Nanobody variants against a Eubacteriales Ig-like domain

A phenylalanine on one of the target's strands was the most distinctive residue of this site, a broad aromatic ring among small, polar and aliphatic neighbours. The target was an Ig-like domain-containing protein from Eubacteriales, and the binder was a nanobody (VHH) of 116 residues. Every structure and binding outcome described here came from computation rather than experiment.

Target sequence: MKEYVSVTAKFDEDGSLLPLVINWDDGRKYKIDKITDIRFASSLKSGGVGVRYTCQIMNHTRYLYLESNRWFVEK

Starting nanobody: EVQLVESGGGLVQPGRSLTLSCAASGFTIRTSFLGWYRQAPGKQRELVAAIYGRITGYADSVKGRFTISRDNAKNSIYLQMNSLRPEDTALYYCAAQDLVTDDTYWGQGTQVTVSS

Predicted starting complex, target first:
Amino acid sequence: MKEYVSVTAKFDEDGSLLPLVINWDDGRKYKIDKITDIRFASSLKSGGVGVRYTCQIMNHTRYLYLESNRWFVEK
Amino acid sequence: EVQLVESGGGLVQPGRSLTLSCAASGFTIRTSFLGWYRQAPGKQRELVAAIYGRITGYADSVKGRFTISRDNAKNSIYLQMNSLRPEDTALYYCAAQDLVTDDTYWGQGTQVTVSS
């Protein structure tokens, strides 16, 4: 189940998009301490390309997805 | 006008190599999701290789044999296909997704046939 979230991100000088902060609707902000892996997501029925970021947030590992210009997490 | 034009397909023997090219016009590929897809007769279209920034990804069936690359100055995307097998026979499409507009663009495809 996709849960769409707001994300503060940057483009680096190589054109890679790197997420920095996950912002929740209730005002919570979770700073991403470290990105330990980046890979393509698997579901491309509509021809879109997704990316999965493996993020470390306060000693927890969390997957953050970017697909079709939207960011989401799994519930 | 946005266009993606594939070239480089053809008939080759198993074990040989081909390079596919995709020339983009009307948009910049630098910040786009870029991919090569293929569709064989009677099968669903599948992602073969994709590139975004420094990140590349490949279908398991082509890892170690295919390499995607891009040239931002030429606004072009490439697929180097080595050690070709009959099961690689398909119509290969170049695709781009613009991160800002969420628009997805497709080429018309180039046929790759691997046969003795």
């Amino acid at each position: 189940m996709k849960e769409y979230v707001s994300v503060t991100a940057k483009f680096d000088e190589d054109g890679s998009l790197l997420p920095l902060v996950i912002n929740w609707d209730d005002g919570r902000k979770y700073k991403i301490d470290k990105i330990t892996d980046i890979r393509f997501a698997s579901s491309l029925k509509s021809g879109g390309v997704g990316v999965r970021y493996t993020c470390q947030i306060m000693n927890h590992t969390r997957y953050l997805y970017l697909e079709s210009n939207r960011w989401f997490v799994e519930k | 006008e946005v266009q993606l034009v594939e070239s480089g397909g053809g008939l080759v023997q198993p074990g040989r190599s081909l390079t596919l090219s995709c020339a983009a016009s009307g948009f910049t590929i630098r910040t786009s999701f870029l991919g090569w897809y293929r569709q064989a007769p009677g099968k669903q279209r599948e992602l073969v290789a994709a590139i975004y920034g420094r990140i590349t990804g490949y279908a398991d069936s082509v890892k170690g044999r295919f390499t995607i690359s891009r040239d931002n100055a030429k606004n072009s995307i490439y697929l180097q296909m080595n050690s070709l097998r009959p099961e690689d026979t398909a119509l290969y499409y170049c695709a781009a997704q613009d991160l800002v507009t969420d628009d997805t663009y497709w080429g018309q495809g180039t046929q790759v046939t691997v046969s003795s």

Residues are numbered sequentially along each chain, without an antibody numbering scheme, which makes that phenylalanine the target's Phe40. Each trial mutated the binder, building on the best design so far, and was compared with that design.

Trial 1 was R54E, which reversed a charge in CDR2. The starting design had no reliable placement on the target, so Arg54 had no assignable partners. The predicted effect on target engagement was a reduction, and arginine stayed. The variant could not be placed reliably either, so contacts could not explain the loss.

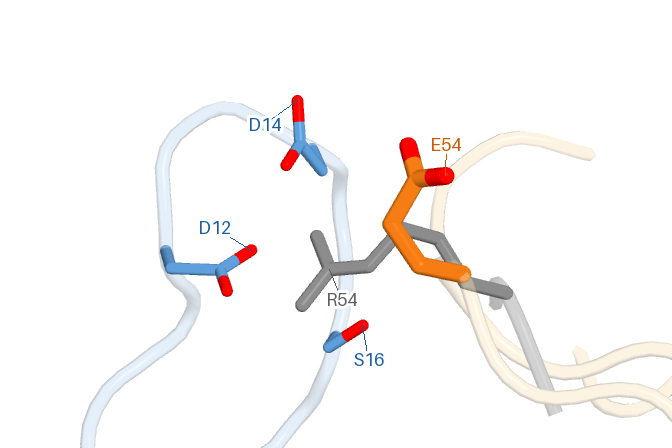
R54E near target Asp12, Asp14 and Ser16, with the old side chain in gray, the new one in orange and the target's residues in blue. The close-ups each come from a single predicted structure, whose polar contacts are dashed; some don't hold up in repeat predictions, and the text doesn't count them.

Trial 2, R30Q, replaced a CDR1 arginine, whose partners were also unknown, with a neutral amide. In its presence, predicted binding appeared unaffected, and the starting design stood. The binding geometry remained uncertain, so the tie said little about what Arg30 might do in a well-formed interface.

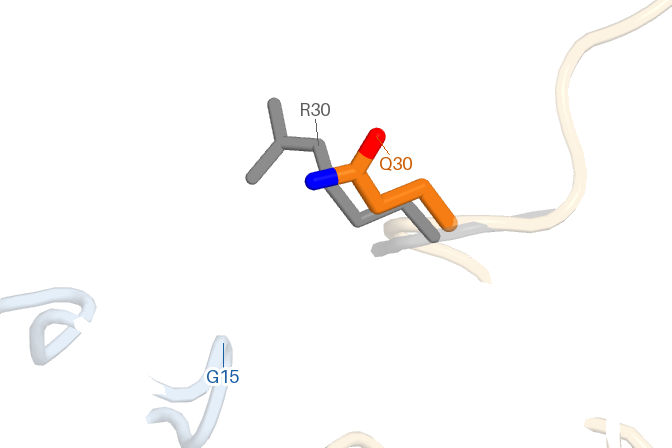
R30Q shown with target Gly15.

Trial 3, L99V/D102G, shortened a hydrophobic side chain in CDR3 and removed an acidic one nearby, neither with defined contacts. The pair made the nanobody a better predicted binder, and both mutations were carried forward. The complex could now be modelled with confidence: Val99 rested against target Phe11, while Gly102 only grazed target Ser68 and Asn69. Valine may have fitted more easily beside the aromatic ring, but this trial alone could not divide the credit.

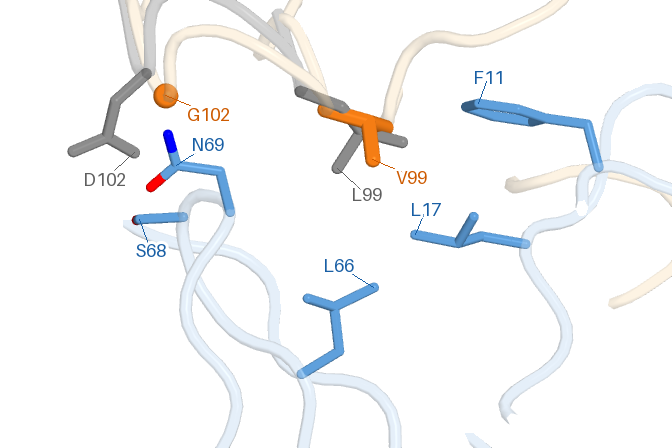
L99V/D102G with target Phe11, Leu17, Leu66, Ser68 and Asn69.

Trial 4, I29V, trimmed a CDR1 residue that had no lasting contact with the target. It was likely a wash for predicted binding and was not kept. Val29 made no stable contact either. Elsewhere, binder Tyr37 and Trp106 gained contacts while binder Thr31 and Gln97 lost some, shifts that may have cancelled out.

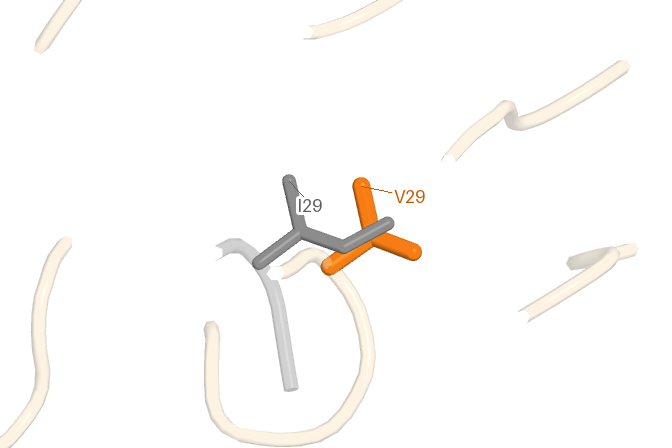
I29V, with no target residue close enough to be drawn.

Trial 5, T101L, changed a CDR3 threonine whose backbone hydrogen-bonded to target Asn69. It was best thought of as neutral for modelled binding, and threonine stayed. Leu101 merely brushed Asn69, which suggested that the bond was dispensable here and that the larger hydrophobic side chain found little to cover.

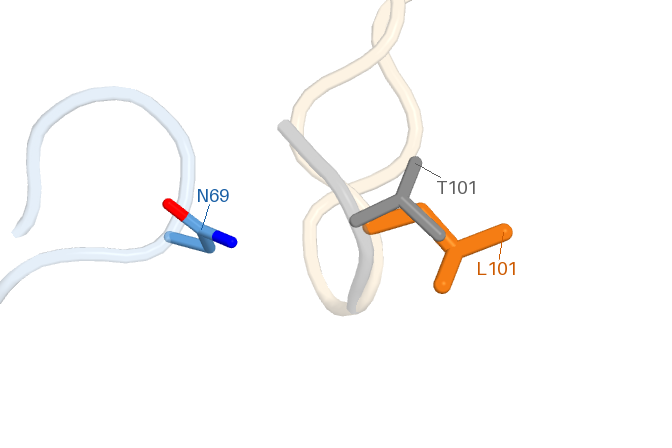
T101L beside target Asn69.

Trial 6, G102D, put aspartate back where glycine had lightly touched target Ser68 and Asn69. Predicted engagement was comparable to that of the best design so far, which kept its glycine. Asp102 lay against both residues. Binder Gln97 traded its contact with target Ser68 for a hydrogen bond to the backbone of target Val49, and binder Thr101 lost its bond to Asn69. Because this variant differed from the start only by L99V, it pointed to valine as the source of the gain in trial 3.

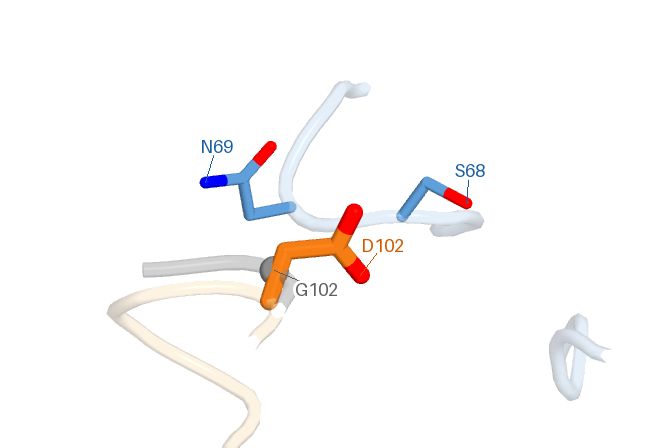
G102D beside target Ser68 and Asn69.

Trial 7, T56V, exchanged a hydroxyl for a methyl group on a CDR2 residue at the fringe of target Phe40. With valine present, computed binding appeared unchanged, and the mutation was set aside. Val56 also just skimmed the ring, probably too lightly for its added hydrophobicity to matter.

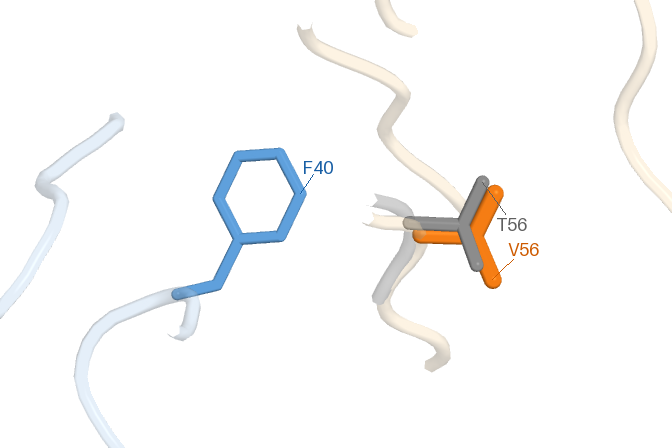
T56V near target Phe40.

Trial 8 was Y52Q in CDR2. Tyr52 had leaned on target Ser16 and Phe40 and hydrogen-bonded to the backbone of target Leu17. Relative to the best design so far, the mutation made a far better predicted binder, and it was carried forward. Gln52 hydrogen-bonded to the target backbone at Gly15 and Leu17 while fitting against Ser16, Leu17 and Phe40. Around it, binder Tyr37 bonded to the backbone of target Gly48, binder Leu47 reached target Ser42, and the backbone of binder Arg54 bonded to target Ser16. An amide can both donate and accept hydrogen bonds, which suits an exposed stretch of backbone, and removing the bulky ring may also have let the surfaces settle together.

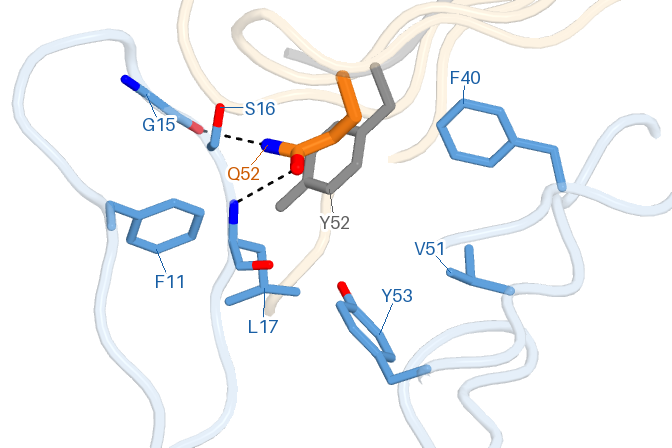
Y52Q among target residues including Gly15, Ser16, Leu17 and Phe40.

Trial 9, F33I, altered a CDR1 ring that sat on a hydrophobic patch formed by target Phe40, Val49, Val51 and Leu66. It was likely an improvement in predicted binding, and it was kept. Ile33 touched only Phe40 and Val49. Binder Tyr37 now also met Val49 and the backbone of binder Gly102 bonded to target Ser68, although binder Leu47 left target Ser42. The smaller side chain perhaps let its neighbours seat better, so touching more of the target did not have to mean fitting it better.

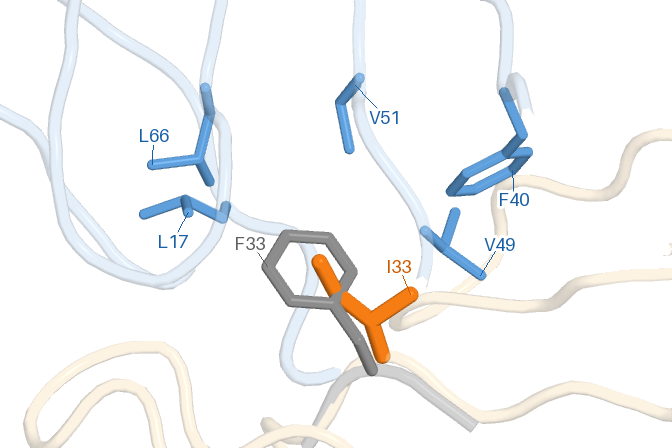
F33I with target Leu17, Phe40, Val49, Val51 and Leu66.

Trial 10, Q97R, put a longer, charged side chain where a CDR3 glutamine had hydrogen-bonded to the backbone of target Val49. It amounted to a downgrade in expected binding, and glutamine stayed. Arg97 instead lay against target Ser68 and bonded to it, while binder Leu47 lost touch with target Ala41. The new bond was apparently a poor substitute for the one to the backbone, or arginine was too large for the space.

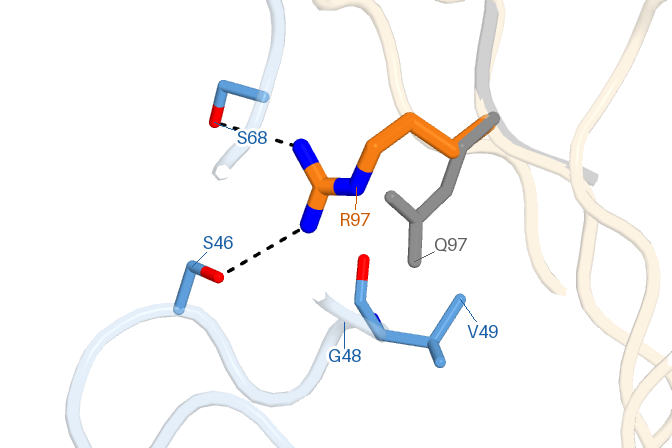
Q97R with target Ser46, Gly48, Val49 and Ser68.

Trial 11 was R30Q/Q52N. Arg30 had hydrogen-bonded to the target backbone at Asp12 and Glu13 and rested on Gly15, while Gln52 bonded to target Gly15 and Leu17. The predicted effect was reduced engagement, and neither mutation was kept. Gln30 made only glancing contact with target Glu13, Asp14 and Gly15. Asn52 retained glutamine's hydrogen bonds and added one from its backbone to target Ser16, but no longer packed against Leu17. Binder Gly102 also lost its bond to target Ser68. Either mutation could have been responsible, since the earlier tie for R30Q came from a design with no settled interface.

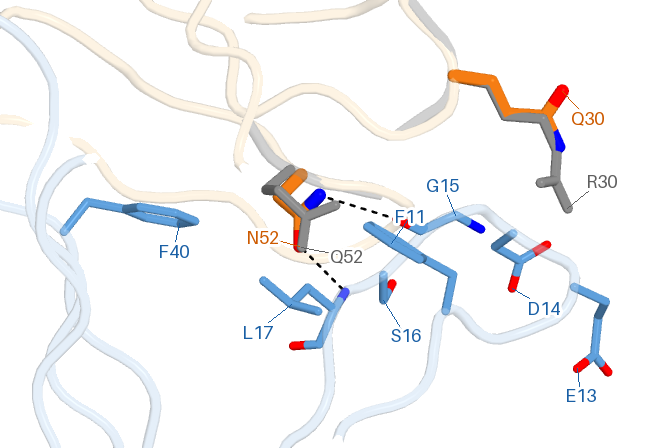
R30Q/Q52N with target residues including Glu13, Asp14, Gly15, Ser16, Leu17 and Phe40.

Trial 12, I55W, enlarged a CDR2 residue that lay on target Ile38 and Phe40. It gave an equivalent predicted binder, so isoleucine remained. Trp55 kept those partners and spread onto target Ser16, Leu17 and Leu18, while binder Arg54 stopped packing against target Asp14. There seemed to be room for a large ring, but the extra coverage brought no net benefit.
+++
▶ _Task details_
Copy whichever lines of the records above contain the word "including".

▶ _Solved problem_
Y52Q among target residues including Gly15, Ser16, Leu17 and Phe40.
R30Q/Q52N with target residues including Glu13, Asp14, Gly15, Ser16, Leu17 and Phe40.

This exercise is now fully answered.